START Source data
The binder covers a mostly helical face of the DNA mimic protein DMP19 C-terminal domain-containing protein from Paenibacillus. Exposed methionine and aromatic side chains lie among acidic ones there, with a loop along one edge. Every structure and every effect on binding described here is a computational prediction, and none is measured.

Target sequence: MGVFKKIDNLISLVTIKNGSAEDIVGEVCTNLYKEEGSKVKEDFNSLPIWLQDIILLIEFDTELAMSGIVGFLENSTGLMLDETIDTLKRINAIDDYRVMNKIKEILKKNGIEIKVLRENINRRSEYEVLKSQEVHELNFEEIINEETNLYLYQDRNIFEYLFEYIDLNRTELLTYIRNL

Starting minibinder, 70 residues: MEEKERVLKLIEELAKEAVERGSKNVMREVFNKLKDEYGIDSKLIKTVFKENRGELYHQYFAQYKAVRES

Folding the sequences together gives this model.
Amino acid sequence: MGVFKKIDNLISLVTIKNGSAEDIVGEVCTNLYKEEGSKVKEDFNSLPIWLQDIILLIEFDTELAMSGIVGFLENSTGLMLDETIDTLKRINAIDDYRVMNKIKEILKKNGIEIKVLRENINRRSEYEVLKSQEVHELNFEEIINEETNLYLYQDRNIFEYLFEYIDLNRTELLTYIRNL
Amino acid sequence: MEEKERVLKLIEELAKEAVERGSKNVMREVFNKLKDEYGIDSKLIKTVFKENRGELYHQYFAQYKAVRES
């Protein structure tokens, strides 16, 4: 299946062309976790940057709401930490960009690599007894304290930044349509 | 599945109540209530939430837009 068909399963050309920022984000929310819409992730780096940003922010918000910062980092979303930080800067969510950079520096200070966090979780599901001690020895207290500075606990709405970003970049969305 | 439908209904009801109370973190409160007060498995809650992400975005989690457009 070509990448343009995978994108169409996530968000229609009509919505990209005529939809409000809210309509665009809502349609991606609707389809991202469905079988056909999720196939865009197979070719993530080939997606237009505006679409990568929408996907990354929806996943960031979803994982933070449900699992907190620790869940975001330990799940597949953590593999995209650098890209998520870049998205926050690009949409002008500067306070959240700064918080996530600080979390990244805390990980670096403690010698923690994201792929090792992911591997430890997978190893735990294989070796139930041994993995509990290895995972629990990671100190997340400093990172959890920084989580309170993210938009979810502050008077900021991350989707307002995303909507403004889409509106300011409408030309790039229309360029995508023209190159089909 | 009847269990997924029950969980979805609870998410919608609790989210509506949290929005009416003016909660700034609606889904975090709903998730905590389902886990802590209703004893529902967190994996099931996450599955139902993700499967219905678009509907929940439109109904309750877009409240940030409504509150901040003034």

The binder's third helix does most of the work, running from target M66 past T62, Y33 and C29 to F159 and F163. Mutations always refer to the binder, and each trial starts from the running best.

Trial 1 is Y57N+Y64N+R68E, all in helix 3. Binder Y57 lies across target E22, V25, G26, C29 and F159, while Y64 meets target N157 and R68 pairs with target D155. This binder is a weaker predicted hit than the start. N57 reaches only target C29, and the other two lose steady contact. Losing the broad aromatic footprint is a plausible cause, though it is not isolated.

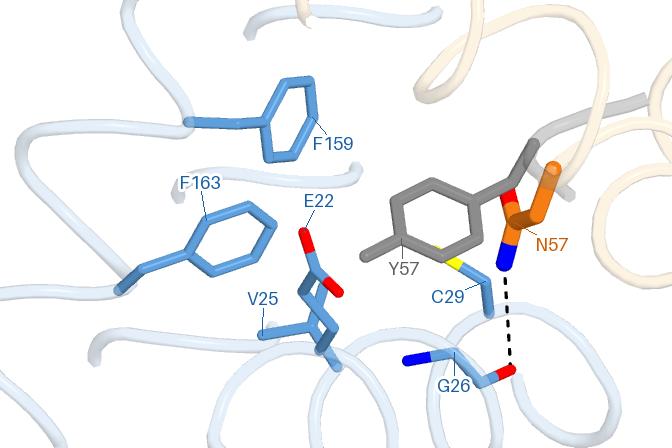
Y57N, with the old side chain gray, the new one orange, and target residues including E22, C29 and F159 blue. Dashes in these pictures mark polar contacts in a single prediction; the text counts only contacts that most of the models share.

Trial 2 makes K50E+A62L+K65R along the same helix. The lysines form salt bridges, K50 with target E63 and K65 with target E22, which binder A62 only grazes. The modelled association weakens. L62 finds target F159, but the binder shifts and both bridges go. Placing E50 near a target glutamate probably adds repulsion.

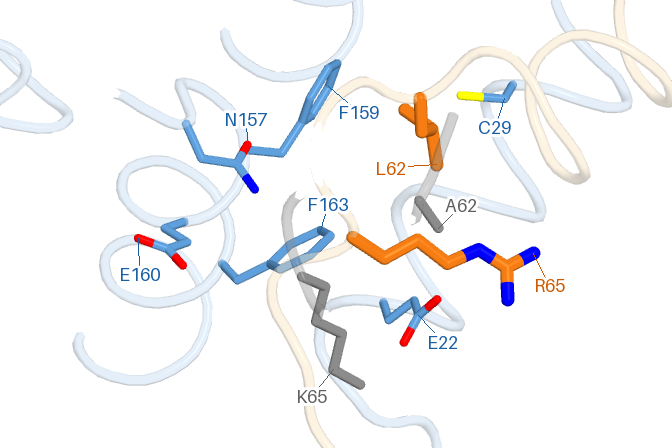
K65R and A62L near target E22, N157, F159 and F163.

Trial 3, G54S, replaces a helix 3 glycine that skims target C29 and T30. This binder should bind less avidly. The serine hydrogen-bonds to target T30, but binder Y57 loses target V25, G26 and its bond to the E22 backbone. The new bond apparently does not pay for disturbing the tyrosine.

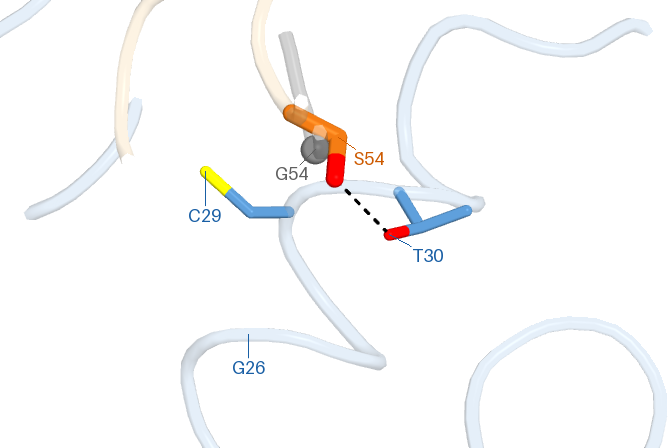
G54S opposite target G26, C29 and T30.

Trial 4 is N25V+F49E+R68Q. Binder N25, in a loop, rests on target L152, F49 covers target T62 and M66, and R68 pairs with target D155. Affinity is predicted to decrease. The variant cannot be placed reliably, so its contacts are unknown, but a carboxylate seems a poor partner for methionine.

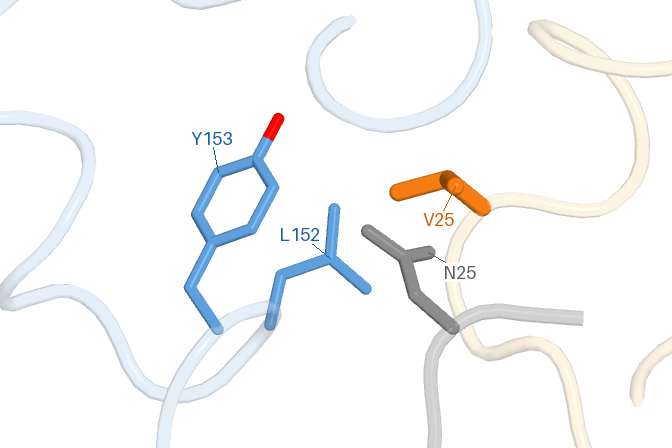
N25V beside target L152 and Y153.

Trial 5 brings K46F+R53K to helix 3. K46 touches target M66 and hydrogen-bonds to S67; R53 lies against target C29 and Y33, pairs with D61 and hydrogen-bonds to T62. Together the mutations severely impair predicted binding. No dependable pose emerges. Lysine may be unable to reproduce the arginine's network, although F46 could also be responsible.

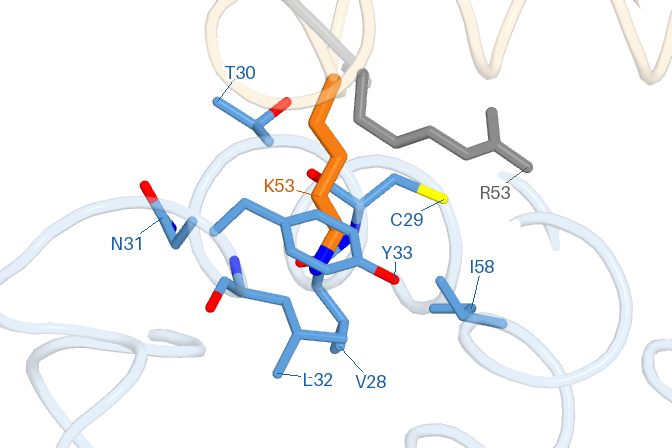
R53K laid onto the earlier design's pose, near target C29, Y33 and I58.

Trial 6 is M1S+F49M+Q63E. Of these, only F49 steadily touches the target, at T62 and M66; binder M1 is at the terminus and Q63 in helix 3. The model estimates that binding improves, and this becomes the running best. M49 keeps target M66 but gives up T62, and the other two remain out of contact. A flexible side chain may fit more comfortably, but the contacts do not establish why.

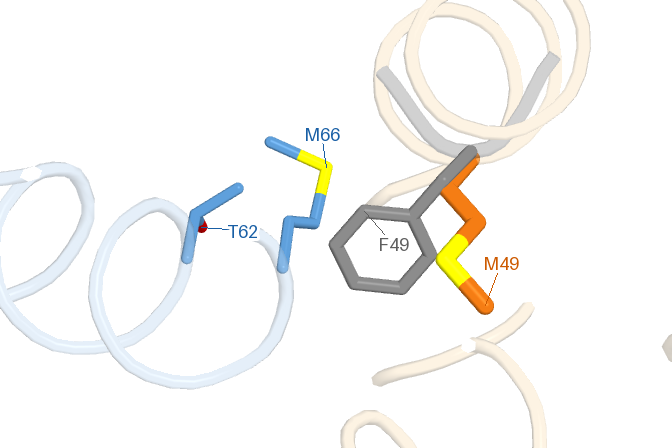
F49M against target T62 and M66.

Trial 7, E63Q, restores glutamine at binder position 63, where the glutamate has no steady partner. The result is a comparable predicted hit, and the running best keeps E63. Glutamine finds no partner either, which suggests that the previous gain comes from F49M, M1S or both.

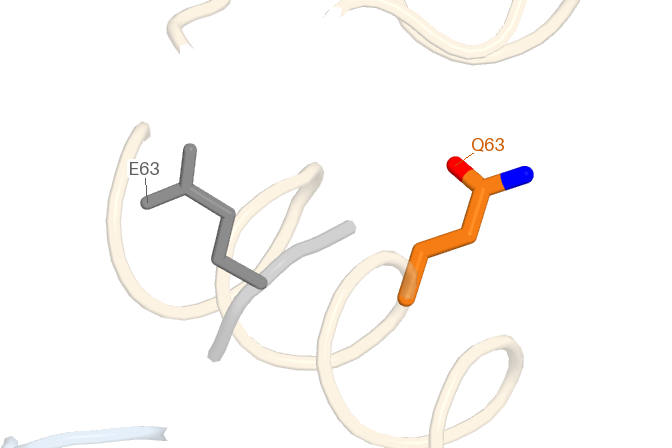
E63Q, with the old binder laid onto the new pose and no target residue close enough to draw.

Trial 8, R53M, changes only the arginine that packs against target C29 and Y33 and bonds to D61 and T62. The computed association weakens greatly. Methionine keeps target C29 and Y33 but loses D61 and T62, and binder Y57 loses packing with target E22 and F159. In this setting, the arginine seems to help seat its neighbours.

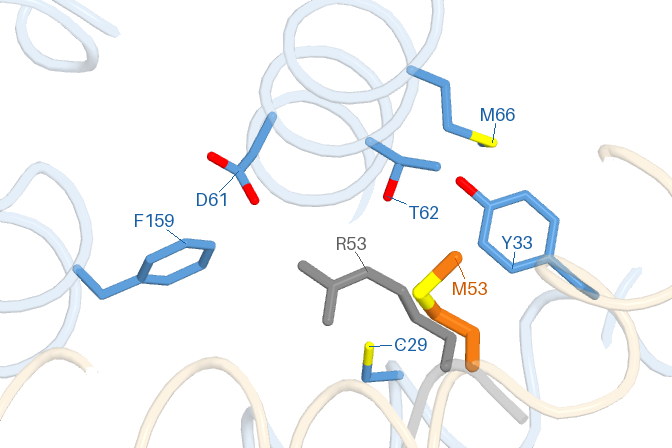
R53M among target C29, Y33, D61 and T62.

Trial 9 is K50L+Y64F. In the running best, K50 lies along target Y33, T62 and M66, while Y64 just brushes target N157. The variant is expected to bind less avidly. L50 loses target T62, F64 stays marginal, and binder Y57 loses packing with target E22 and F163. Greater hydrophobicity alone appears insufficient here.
END Source data
Give the listing above again in its entirety, exactly as written and free of images.

The binder covers a mostly helical face of the DNA mimic protein DMP19 C-terminal domain-containing protein from Paenibacillus. Exposed methionine and aromatic side chains lie among acidic ones there, with a loop along one edge. Every structure and every effect on binding described here is a computational prediction, and none is measured.

Target sequence: MGVFKKIDNLISLVTIKNGSAEDIVGEVCTNLYKEEGSKVKEDFNSLPIWLQDIILLIEFDTELAMSGIVGFLENSTGLMLDETIDTLKRINAIDDYRVMNKIKEILKKNGIEIKVLRENINRRSEYEVLKSQEVHELNFEEIINEETNLYLYQDRNIFEYLFEYIDLNRTELLTYIRNL

Starting minibinder, 70 residues: MEEKERVLKLIEELAKEAVERGSKNVMREVFNKLKDEYGIDSKLIKTVFKENRGELYHQYFAQYKAVRES

Folding the sequences together gives this model.
Amino acid sequence: MGVFKKIDNLISLVTIKNGSAEDIVGEVCTNLYKEEGSKVKEDFNSLPIWLQDIILLIEFDTELAMSGIVGFLENSTGLMLDETIDTLKRINAIDDYRVMNKIKEILKKNGIEIKVLRENINRRSEYEVLKSQEVHELNFEEIINEETNLYLYQDRNIFEYLFEYIDLNRTELLTYIRNL
Amino acid sequence: MEEKERVLKLIEELAKEAVERGSKNVMREVFNKLKDEYGIDSKLIKTVFKENRGELYHQYFAQYKAVRES
């Protein structure tokens, strides 16, 4: 299946062309976790940057709401930490960009690599007894304290930044349509 | 599945109540209530939430837009 068909399963050309920022984000929310819409992730780096940003922010918000910062980092979303930080800067969510950079520096200070966090979780599901001690020895207290500075606990709405970003970049969305 | 439908209904009801109370973190409160007060498995809650992400975005989690457009 070509990448343009995978994108169409996530968000229609009509919505990209005529939809409000809210309509665009809502349609991606609707389809991202469905079988056909999720196939865009197979070719993530080939997606237009505006679409990568929408996907990354929806996943960031979803994982933070449900699992907190620790869940975001330990799940597949953590593999995209650098890209998520870049998205926050690009949409002008500067306070959240700064918080996530600080979390990244805390990980670096403690010698923690994201792929090792992911591997430890997978190893735990294989070796139930041994993995509990290895995972629990990671100190997340400093990172959890920084989580309170993210938009979810502050008077900021991350989707307002995303909507403004889409509106300011409408030309790039229309360029995508023209190159089909 | 009847269990997924029950969980979805609870998410919608609790989210509506949290929005009416003016909660700034609606889904975090709903998730905590389902886990802590209703004893529902967190994996099931996450599955139902993700499967219905678009509907929940439109109904309750877009409240940030409504509150901040003034």

The binder's third helix does most of the work, running from target M66 past T62, Y33 and C29 to F159 and F163. Mutations always refer to the binder, and each trial starts from the running best.

Trial 1 is Y57N+Y64N+R68E, all in helix 3. Binder Y57 lies across target E22, V25, G26, C29 and F159, while Y64 meets target N157 and R68 pairs with target D155. This binder is a weaker predicted hit than the start. N57 reaches only target C29, and the other two lose steady contact. Losing the broad aromatic footprint is a plausible cause, though it is not isolated.

Y57N, with the old side chain gray, the new one orange, and target residues including E22, C29 and F159 blue. Dashes in these pictures mark polar contacts in a single prediction; the text counts only contacts that most of the models share.

Trial 2 makes K50E+A62L+K65R along the same helix. The lysines form salt bridges, K50 with target E63 and K65 with target E22, which binder A62 only grazes. The modelled association weakens. L62 finds target F159, but the binder shifts and both bridges go. Placing E50 near a target glutamate probably adds repulsion.

K65R and A62L near target E22, N157, F159 and F163.

Trial 3, G54S, replaces a helix 3 glycine that skims target C29 and T30. This binder should bind less avidly. The serine hydrogen-bonds to target T30, but binder Y57 loses target V25, G26 and its bond to the E22 backbone. The new bond apparently does not pay for disturbing the tyrosine.

G54S opposite target G26, C29 and T30.

Trial 4 is N25V+F49E+R68Q. Binder N25, in a loop, rests on target L152, F49 covers target T62 and M66, and R68 pairs with target D155. Affinity is predicted to decrease. The variant cannot be placed reliably, so its contacts are unknown, but a carboxylate seems a poor partner for methionine.

N25V beside target L152 and Y153.

Trial 5 brings K46F+R53K to helix 3. K46 touches target M66 and hydrogen-bonds to S67; R53 lies against target C29 and Y33, pairs with D61 and hydrogen-bonds to T62. Together the mutations severely impair predicted binding. No dependable pose emerges. Lysine may be unable to reproduce the arginine's network, although F46 could also be responsible.

R53K laid onto the earlier design's pose, near target C29, Y33 and I58.

Trial 6 is M1S+F49M+Q63E. Of these, only F49 steadily touches the target, at T62 and M66; binder M1 is at the terminus and Q63 in helix 3. The model estimates that binding improves, and this becomes the running best. M49 keeps target M66 but gives up T62, and the other two remain out of contact. A flexible side chain may fit more comfortably, but the contacts do not establish why.

F49M against target T62 and M66.

Trial 7, E63Q, restores glutamine at binder position 63, where the glutamate has no steady partner. The result is a comparable predicted hit, and the running best keeps E63. Glutamine finds no partner either, which suggests that the previous gain comes from F49M, M1S or both.

E63Q, with the old binder laid onto the new pose and no target residue close enough to draw.

Trial 8, R53M, changes only the arginine that packs against target C29 and Y33 and bonds to D61 and T62. The computed association weakens greatly. Methionine keeps target C29 and Y33 but loses D61 and T62, and binder Y57 loses packing with target E22 and F159. In this setting, the arginine seems to help seat its neighbours.

R53M among target C29, Y33, D61 and T62.

Trial 9 is K50L+Y64F. In the running best, K50 lies along target Y33, T62 and M66, while Y64 just brushes target N157. The variant is expected to bind less avidly. L50 loses target T62, F64 stays marginal, and binder Y57 loses packing with target E22 and F163. Greater hydrophobicity alone appears insufficient here.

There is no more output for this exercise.